Admittedly the Democrats are much more organized and energized, particularly this year, and so they kind of run the show. Still the Republicans are invited and they don’t caucus elsewhere. Customary attendance is a dozen or so Democrats and half that many Republicans but this year the degree to which the caucus was again unique was equaled by the degree to which it was also typical, typical of the country’s reflective and regretful mood as it considers the lost lives and lost liberties visited on us by the Bush administration.

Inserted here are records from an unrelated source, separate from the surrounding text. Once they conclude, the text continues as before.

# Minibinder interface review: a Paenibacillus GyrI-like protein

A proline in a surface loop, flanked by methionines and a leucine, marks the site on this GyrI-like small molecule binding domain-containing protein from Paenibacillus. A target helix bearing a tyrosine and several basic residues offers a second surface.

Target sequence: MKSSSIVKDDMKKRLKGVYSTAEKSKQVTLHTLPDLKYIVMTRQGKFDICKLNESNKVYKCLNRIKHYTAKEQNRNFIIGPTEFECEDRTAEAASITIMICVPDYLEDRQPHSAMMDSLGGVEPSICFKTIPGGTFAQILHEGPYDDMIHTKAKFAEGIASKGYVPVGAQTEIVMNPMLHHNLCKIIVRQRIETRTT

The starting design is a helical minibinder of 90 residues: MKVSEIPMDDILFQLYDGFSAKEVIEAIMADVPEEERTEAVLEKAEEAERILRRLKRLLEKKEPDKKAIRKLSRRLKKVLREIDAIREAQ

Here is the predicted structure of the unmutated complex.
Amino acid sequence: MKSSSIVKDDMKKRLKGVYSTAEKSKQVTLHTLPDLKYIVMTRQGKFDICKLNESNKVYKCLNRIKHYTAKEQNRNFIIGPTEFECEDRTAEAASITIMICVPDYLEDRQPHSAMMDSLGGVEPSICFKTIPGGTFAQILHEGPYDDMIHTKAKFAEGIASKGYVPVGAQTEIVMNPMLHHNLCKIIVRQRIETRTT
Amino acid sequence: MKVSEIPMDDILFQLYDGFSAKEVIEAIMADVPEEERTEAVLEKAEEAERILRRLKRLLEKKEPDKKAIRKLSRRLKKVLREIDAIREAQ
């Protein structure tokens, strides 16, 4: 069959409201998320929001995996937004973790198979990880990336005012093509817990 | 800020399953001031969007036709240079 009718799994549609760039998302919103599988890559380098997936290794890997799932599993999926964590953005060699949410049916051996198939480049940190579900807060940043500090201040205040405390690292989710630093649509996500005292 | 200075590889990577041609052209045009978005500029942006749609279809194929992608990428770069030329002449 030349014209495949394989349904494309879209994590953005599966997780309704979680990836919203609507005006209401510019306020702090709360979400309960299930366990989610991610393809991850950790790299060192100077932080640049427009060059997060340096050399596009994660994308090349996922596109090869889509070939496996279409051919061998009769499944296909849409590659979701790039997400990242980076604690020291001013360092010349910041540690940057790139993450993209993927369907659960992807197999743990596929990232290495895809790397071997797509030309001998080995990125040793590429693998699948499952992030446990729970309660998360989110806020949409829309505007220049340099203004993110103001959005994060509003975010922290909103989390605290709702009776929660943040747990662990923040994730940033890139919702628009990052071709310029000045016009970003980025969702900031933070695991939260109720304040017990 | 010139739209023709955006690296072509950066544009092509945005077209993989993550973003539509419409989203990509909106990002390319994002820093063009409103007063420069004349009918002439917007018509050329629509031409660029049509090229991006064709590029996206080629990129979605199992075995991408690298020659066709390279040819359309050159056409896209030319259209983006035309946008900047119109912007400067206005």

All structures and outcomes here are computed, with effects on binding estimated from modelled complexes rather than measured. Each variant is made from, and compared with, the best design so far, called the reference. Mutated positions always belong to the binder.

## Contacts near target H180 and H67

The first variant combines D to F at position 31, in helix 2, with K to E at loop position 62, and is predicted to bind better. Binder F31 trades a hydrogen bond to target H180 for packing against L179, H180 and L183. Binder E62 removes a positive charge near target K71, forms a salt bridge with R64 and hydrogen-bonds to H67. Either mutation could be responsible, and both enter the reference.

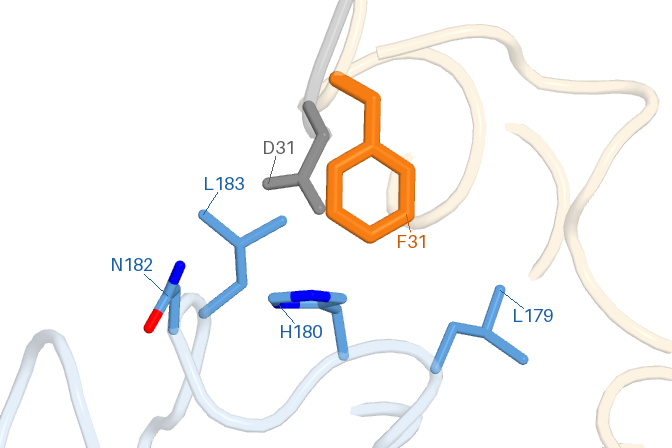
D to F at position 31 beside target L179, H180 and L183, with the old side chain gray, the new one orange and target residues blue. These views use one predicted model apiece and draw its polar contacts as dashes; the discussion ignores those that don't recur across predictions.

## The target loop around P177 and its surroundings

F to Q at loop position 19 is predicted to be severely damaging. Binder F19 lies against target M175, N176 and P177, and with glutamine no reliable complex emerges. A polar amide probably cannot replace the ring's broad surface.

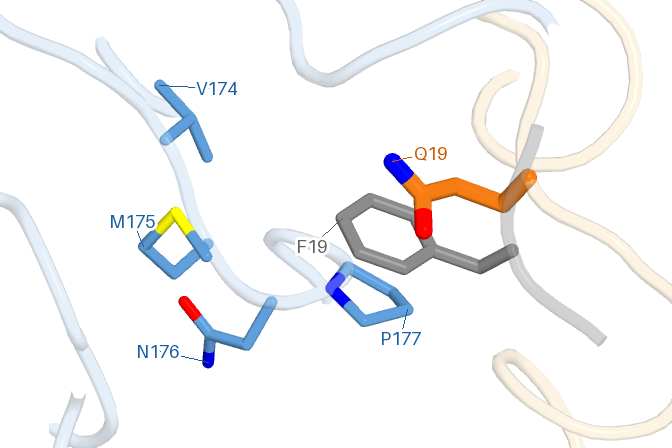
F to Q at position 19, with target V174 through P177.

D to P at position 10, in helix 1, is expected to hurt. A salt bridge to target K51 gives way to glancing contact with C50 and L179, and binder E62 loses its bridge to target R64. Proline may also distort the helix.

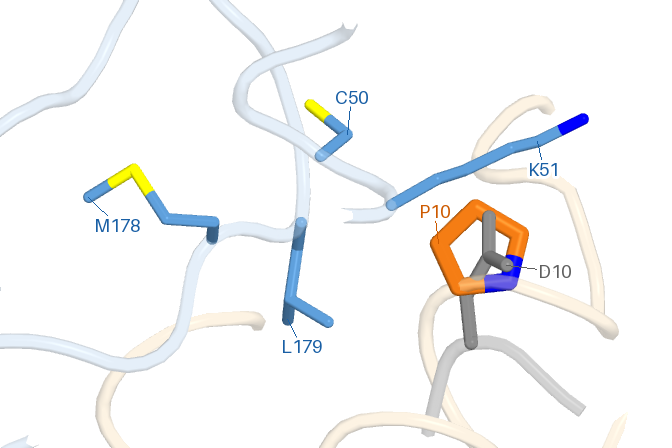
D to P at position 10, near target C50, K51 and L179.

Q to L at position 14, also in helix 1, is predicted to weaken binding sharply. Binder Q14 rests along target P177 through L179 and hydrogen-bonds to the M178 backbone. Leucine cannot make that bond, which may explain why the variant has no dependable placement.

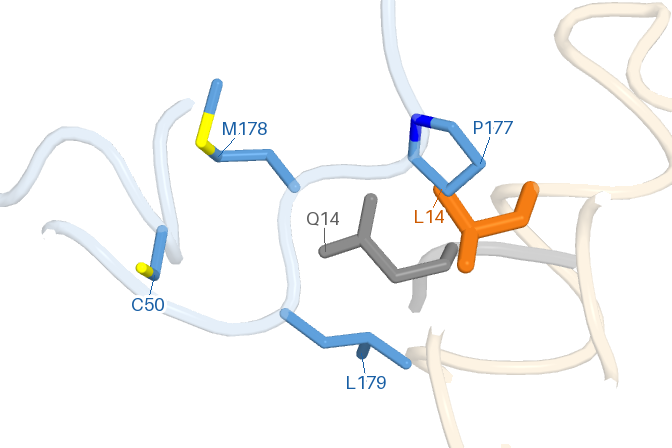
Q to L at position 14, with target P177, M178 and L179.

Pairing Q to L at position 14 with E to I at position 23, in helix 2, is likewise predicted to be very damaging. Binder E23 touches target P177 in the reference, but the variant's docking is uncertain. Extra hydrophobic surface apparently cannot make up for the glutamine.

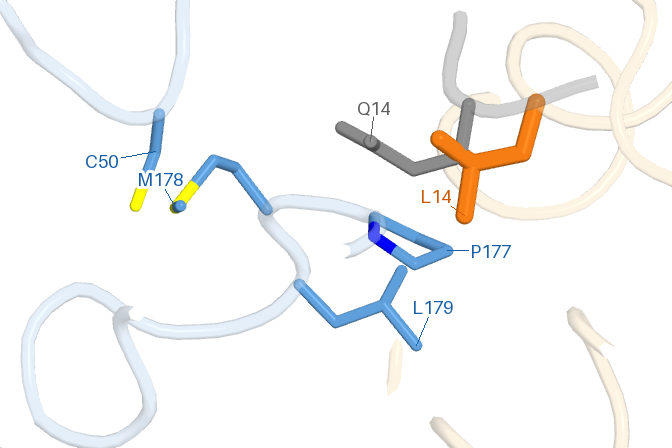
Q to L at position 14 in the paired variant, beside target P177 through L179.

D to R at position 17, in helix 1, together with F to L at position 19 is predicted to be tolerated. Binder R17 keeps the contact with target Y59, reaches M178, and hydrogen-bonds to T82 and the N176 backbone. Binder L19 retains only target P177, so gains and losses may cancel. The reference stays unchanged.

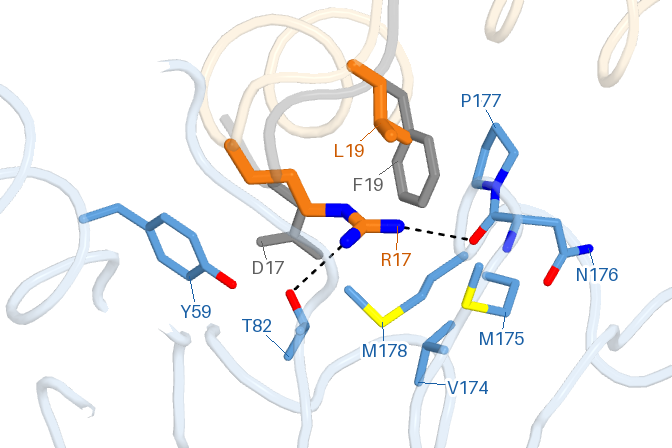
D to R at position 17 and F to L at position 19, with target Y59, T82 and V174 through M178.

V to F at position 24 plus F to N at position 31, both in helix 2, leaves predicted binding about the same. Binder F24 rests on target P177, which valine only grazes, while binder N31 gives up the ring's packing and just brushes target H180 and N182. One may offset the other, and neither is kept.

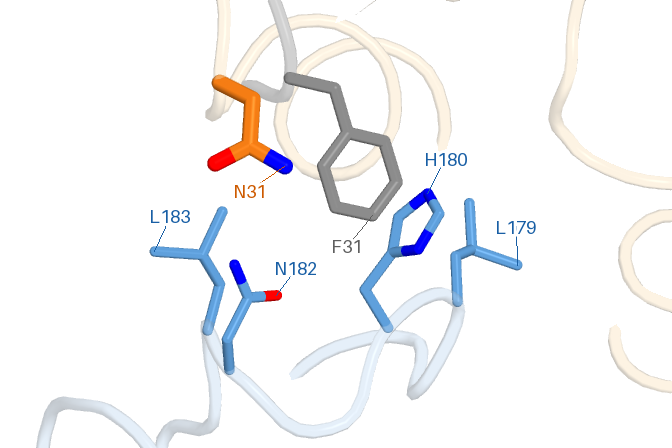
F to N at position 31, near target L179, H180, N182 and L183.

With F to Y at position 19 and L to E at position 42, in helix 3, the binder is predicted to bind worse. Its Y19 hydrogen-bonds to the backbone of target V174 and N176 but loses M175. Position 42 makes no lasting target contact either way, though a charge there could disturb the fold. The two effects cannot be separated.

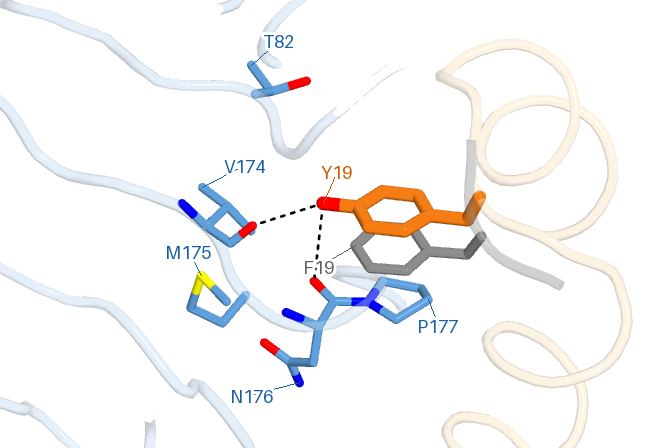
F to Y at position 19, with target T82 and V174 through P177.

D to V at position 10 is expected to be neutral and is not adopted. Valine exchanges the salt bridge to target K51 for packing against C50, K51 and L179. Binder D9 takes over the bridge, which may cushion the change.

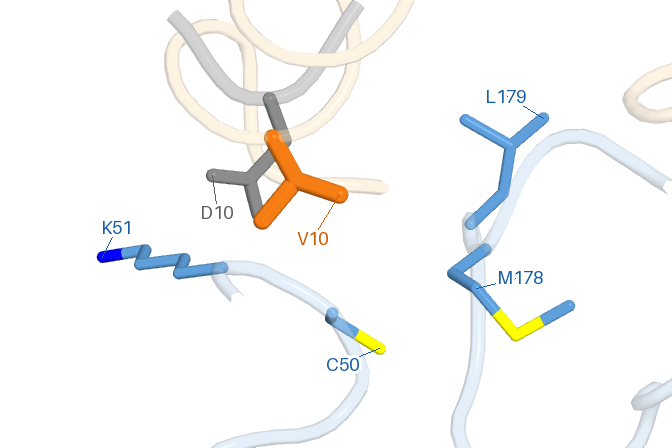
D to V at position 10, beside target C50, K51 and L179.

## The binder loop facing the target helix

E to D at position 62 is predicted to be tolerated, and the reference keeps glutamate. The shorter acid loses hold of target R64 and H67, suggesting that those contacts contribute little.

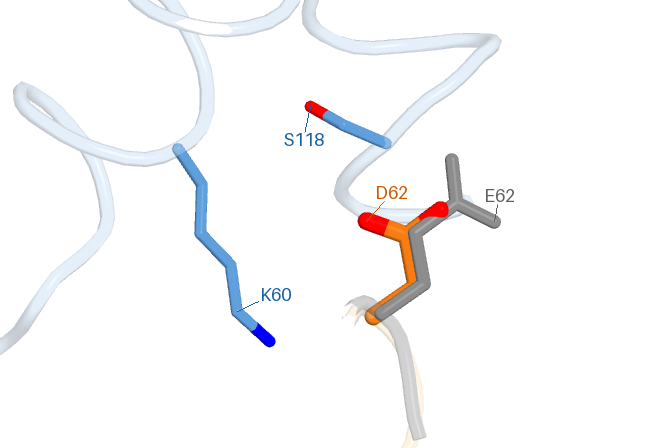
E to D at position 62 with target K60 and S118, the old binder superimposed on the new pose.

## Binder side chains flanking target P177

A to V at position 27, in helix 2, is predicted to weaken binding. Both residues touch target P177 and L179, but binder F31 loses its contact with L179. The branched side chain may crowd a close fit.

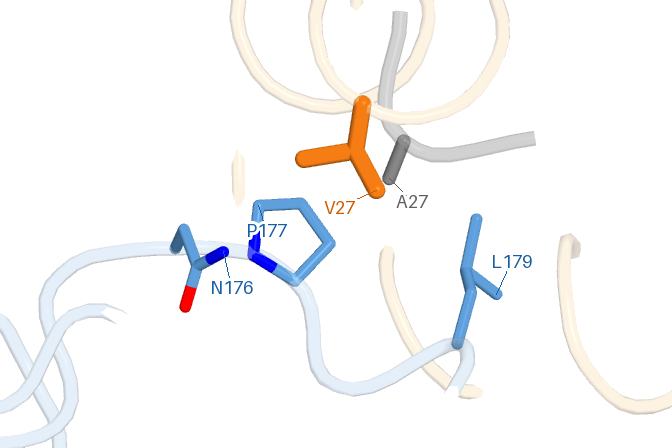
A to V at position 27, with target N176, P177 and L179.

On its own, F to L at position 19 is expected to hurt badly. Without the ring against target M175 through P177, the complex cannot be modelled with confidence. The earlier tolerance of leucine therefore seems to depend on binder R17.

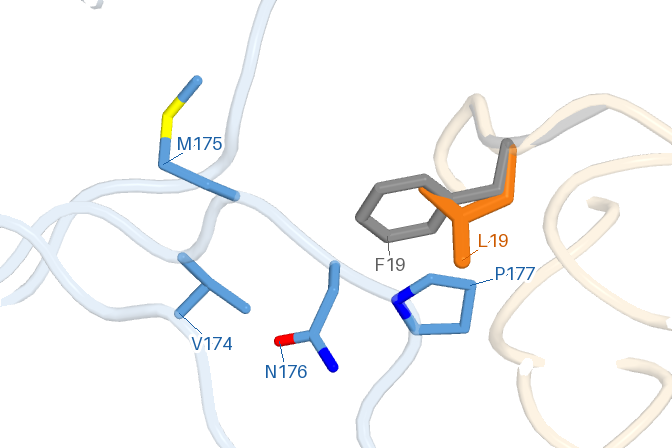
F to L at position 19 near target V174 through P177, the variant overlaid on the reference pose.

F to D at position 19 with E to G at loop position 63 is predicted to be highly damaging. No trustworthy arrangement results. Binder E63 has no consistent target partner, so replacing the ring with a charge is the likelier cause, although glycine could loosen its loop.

Consider:
1) The number of Democrats attending this year’s island caucus was greater by threefold than past attendance, typical of changing proportions nationwide.
2) Greens and Independents, post-Nader realists now four years later and dismissive of suggestions that he might try again, showed up in significant numbers to register as Democrats, typical of a nationwide realignment.
3) Only a couple of Republicans attended, typical of the GOP’s de-energized condition nationwide.
4) Both of those Republicans, myself included, were for Kerry, typical of the significant number of truly compassionate but embarrassed and ashamed conservatives nationwide.
5) The energy of the assembly was inspiring, and its resolve was one of unanimity, typical of a long-awaited and finally arrived nationwide Democratic sense of purpose.
We were told Iraq had weapons of mass destruction, weapons that represented a threat to us. Neither was true. We were told Iraq was the next front in the war on terrorism because it had direct ties to Al Qaeda. That was not true either. We, Congress and the rest of us, were persuaded to go to war because we were lied to. In the process we have killed thousands of innocent Iraqis and hundreds of our own and maimed or destroyed the lives of many more on both sides.
We have stupidly and childishly alienated friends and allies around the world, people whose allegiance would be invaluable, good people who are paying the price for having failed to fall in behind Bush the beleaguer.
We have, in allowing Vice President Cheney to continue in office while Halliburton and other war-dependent industries profit shamelessly on the backs and in the blood of our dead and theirs, turned the usual need to “avoid even the appearance of impropriety” into a joke.
We propose to take enough money to eliminate starvation in our own country, wipe out AIDS worldwide, provide national health care to every American who needs it, and end homelessness, and go to Mars with it instead.
I am still a Republican but I am thinking about becoming an anarchist. For the time being, however, I am going to simply vote for Kerry.
Phil Crossman is a resident of Vinalhaven.